» **Excerpts from a dataset**:
^^^^^^^^

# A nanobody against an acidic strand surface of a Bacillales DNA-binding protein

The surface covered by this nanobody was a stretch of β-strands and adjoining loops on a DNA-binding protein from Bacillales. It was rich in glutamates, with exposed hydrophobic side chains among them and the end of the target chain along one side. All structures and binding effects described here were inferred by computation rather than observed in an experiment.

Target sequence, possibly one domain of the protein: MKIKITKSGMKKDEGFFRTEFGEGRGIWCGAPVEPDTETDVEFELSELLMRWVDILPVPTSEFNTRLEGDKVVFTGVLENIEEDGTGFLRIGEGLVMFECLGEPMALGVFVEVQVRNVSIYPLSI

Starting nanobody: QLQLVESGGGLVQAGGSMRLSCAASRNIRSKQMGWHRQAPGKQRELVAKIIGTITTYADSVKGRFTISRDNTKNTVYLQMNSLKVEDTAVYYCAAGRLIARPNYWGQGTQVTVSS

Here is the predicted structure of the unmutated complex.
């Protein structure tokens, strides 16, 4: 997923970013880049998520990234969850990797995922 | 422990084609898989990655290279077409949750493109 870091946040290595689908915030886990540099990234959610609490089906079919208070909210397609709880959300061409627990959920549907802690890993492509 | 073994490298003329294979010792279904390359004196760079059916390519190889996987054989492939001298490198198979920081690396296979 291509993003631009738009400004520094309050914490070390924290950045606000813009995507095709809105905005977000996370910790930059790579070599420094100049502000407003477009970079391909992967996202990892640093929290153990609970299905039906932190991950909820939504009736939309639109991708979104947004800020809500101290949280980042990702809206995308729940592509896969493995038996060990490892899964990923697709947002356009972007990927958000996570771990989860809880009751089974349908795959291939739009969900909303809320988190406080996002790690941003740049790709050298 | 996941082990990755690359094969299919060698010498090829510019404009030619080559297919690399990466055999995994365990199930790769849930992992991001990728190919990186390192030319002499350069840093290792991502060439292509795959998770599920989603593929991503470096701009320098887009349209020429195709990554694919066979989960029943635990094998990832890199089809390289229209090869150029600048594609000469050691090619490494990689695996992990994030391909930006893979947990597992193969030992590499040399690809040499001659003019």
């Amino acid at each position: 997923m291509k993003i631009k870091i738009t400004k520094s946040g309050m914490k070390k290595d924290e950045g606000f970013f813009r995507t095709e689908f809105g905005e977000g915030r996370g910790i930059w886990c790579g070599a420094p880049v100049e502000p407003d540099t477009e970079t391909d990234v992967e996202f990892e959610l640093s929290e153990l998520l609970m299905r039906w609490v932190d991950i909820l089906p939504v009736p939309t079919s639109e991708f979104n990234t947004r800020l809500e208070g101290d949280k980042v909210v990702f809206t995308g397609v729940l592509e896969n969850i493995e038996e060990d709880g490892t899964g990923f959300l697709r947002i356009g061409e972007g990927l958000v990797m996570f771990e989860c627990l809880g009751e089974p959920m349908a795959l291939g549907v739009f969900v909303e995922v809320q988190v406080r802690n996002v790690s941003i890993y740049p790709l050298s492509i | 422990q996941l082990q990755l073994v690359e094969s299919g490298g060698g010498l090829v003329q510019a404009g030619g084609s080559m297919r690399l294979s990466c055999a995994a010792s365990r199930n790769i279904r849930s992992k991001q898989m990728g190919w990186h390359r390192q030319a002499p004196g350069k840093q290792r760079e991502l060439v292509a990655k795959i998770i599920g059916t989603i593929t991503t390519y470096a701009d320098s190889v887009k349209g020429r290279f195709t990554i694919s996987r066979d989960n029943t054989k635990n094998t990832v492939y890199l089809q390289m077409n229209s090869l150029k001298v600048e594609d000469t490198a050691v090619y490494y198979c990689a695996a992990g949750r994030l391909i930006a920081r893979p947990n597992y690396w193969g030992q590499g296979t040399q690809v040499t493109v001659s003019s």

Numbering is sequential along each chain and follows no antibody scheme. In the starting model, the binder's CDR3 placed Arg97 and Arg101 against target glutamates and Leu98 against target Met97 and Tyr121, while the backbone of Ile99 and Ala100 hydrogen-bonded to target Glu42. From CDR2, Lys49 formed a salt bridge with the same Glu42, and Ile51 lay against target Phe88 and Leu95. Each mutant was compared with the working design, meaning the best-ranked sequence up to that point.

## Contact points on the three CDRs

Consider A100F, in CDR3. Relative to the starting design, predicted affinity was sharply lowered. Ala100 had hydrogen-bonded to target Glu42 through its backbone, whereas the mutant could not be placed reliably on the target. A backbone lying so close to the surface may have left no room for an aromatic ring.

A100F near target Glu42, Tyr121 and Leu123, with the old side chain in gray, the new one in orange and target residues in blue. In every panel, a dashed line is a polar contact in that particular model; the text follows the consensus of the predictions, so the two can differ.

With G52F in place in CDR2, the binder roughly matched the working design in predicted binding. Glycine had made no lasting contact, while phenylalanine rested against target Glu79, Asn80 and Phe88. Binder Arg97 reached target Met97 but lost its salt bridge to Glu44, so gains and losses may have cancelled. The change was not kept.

^^^^^^^^

» **Task requirements**:
Check each line above for the word "binding", and copy the lines where it appears.

» **Solution for this exercise**:
# A nanobody against an acidic strand surface of a Bacillales DNA-binding protein
The surface covered by this nanobody was a stretch of β-strands and adjoining loops on a DNA-binding protein from Bacillales. It was rich in glutamates, with exposed hydrophobic side chains among them and the end of the target chain along one side. All structures and binding effects described here were inferred by computation rather than observed in an experiment.
With G52F in place in CDR2, the binder roughly matched the working design in predicted binding. Glycine had made no lasting contact, while phenylalanine rested against target Glu79, Asn80 and Phe88. Binder Arg97 reached target Met97 but lost its salt bridge to Glu44, so gains and losses may have cancelled. The change was not kept.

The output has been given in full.